_Prompt_: In the records below, which lines include "Researcher"? Copy them.

Available data Start Marker

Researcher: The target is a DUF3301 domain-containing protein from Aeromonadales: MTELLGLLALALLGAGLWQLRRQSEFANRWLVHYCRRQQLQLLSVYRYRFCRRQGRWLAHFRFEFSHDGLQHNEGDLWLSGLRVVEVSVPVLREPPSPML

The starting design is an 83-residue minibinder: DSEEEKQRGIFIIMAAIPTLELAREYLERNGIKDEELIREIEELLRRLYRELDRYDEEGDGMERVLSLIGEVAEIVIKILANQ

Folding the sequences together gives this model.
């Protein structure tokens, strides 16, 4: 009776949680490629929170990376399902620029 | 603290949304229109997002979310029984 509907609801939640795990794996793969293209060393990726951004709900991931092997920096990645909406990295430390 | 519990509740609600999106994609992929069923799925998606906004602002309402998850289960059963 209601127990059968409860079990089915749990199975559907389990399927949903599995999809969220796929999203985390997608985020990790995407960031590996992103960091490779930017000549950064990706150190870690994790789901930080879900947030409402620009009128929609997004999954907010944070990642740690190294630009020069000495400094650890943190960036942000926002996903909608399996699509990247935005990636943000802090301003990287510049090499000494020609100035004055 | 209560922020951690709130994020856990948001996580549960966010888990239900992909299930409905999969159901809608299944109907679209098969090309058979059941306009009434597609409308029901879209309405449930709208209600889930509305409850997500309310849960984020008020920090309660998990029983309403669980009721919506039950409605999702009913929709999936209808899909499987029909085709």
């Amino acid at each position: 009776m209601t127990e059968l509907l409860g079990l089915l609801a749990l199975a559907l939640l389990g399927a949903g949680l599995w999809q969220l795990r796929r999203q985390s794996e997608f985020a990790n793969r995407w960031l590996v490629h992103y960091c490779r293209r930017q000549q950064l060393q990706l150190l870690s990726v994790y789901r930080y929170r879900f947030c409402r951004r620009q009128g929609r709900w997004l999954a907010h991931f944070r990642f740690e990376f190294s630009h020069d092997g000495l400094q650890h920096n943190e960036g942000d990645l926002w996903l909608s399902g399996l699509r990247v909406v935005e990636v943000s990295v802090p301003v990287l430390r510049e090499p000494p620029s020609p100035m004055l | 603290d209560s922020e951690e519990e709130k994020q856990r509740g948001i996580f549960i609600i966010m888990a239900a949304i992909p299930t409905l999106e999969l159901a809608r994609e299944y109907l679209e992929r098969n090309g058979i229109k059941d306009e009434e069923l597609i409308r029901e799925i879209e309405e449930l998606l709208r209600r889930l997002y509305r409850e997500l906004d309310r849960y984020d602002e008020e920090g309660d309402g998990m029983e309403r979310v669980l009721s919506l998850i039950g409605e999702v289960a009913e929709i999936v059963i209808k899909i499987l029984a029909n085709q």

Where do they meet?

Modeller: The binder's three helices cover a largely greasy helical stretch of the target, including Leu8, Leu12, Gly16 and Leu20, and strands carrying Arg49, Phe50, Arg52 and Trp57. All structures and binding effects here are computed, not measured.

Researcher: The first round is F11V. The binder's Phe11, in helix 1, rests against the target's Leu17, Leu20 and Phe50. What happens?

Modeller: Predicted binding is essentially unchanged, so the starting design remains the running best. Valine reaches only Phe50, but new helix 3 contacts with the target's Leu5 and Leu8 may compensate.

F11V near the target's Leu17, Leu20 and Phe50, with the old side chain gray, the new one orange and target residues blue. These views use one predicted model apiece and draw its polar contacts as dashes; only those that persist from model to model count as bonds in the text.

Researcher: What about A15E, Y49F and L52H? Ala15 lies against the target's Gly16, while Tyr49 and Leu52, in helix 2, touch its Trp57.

Available data End Marker

_Answer below_:
Researcher: The target is a DUF3301 domain-containing protein from Aeromonadales: MTELLGLLALALLGAGLWQLRRQSEFANRWLVHYCRRQQLQLLSVYRYRFCRRQGRWLAHFRFEFSHDGLQHNEGDLWLSGLRVVEVSVPVLREPPSPML
Researcher: The first round is F11V. The binder's Phe11, in helix 1, rests against the target's Leu17, Leu20 and Phe50. What happens?
Researcher: What about A15E, Y49F and L52H? Ala15 lies against the target's Gly16, while Tyr49 and Leu52, in helix 2, touch its Trp57.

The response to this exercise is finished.